New Jersey Records Second Most Cases of Coronavirus


By Naila Dasilva and Emma Arango

COVID-19 has taken more than 23,000 lives since its first appearance in the United States on March 3rd of 2020. There have been more than 580,000 cases in the United States with New Jersey being the second state with the most cases. New Jersey has 61,850 recorded cases, 92 have since recovered and over 2,350 have died from this virus. 

In Passaic County alone there have been 5,590 cases with 131 deaths. There have been no recorded recoveries in the county as of Monday, April 13th. 

In Wayne, there have been 554 recorded cases of the coronavirus and 21 deaths. A drive-thru testing center is being held at William Paterson in Wayne for any Passaic County resident. You must have a prescription from a doctor in order to get tested. 

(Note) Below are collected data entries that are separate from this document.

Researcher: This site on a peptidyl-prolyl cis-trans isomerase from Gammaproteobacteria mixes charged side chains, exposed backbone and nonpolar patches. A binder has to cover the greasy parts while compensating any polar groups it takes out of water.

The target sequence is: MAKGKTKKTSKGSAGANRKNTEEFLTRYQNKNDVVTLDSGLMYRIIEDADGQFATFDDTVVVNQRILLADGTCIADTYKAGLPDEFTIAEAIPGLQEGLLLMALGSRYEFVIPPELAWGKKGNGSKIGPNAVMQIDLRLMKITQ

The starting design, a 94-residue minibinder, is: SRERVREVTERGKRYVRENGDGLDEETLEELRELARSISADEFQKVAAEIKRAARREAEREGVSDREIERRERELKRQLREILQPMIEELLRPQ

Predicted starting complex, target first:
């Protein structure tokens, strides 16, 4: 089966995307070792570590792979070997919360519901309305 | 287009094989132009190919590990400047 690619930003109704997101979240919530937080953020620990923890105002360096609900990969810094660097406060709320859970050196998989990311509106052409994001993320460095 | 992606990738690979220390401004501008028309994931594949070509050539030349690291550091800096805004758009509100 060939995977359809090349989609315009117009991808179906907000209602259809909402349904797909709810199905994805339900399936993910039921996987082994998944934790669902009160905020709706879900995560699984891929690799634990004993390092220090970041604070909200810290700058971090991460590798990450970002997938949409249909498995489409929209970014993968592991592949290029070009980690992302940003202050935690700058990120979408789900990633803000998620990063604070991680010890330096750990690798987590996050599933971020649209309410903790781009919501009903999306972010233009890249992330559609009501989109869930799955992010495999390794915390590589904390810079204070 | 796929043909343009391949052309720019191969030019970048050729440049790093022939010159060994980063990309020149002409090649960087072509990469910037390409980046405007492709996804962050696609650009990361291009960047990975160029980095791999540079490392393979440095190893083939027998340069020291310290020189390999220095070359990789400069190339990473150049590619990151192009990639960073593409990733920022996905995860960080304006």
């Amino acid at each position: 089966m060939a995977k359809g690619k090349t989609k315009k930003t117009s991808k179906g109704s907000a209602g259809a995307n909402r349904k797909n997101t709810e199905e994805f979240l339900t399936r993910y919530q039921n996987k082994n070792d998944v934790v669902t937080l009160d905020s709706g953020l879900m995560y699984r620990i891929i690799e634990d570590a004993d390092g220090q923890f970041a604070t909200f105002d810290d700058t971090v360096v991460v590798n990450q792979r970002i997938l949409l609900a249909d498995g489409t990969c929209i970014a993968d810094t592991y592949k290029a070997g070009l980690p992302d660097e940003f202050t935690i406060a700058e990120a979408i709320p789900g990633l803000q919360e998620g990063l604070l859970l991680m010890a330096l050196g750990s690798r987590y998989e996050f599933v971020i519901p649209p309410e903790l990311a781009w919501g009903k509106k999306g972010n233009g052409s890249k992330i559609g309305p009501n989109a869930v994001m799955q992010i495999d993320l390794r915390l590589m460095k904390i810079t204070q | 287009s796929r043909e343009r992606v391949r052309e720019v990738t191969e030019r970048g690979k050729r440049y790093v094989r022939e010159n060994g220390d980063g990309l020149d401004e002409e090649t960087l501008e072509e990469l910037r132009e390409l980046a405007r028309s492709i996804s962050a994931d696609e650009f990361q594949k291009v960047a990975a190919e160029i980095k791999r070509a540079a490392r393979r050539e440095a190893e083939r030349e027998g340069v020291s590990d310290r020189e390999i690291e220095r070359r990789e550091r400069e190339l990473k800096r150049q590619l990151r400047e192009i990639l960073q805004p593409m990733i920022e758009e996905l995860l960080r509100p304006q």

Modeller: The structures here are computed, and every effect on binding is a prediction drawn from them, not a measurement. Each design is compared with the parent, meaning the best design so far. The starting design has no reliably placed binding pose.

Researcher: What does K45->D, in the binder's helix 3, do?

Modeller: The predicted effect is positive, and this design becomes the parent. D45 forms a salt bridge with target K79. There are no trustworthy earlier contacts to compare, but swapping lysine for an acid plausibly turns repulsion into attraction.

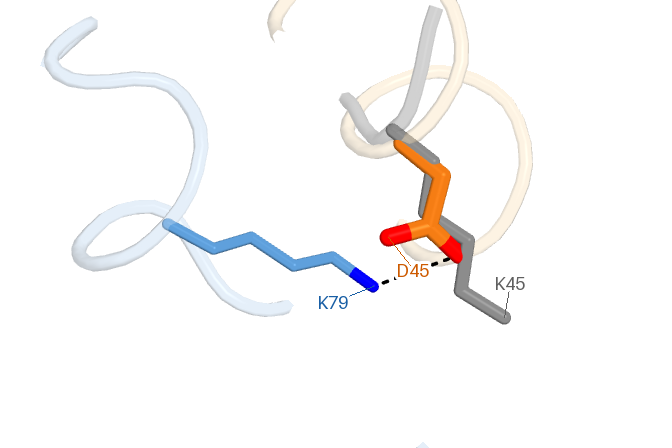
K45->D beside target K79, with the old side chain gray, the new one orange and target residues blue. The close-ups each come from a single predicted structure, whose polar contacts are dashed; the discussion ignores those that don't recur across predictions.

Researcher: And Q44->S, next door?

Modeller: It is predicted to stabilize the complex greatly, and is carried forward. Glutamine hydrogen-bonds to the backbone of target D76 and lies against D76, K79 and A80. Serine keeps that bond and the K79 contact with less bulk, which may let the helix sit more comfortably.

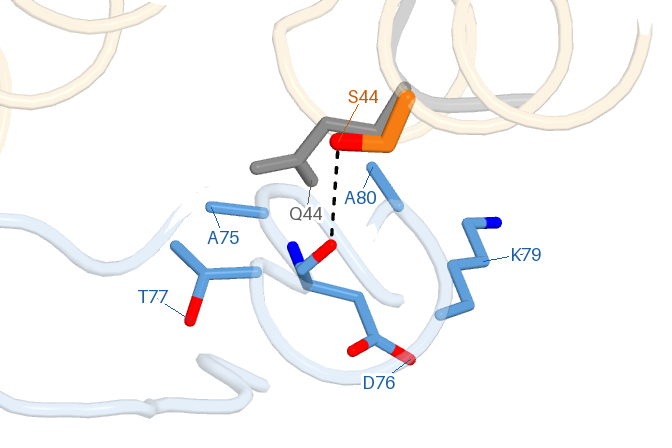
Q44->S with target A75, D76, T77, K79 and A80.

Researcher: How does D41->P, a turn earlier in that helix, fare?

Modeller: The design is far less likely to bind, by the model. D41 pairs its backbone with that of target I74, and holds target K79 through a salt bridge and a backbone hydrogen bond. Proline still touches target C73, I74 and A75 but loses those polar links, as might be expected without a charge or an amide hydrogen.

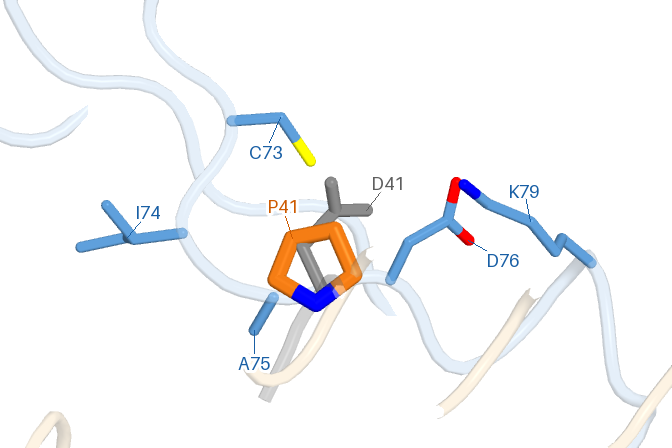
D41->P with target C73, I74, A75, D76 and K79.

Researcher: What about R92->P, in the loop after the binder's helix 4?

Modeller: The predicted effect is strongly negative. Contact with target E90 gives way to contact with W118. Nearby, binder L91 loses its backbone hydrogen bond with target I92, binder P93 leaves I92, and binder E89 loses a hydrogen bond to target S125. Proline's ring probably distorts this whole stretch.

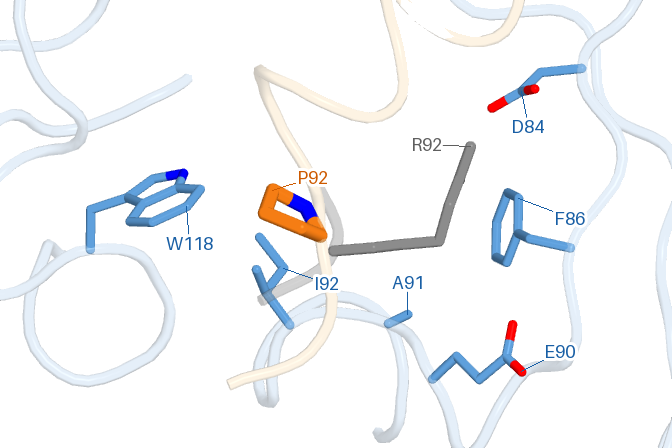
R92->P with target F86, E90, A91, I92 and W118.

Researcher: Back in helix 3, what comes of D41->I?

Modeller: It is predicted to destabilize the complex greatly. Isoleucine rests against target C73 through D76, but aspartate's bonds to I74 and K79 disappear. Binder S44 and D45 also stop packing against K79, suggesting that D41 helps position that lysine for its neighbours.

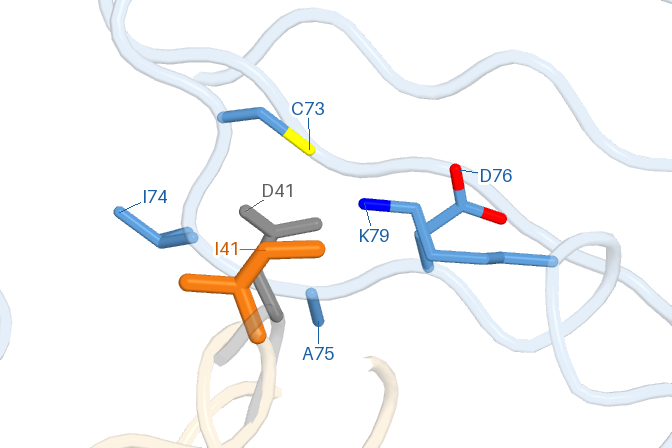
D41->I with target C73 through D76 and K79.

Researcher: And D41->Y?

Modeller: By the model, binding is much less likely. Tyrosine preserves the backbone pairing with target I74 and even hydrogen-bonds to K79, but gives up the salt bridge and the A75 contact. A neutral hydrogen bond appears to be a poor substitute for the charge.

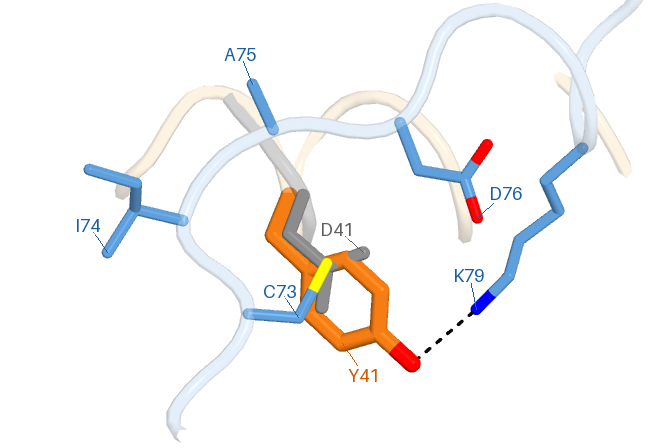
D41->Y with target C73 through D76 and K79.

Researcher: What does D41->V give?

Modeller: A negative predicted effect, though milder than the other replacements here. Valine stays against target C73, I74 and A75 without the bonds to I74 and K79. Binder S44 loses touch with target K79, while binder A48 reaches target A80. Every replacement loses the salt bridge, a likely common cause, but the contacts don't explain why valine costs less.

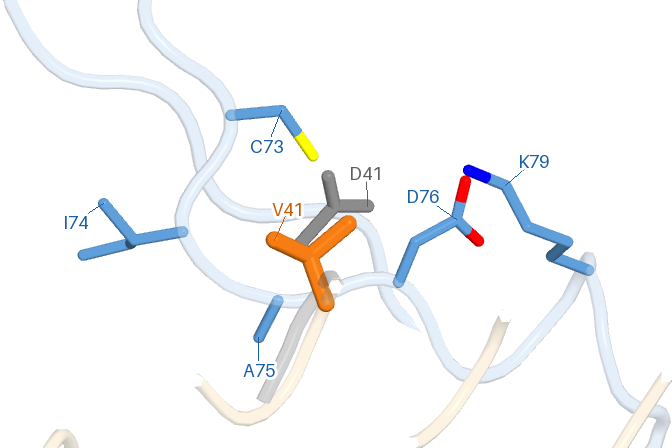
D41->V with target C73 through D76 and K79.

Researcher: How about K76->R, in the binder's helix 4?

“If you are out and about, and you see someone near you, the best thing to do is to assume they have the virus and make sure you’re taking necessary precautions,” said Wayne Mayor Scott Vergano.

Governor Cuomo of New York stated “the worst is over” after the estimated peak of the virus had passed. Scientists and health officials expected the worst of the Coronavirus to pass for the tri-state area by Easter weekend. 

Governor  Phil Murphy also announced that professionals have confirmed that the curve is flattening. From Sunday to Monday the percentage increase in positive cases was four percent, the lowest it’s been since the first case.

“While the curve is undeniably now flattening, it is still rising. We have got to hit that plateau and then aggressively bring it down,” stated Governor Murphy.

The CDC reminds people the most effective way to stay safe from the virus is to avoid touching your eyes, nose, and mouth, stay home when you are sick, cover your cough or sneeze with a tissue, then throw the tissue in the trash.

Clean and disinfect frequently touched objects and surfaces using a regular household cleaning spray or wipes, and of course wash your hands often with soap and water for at least 20 seconds, especially after going to the bathroom, before eating, after blowing your nose, coughing, or sneezing.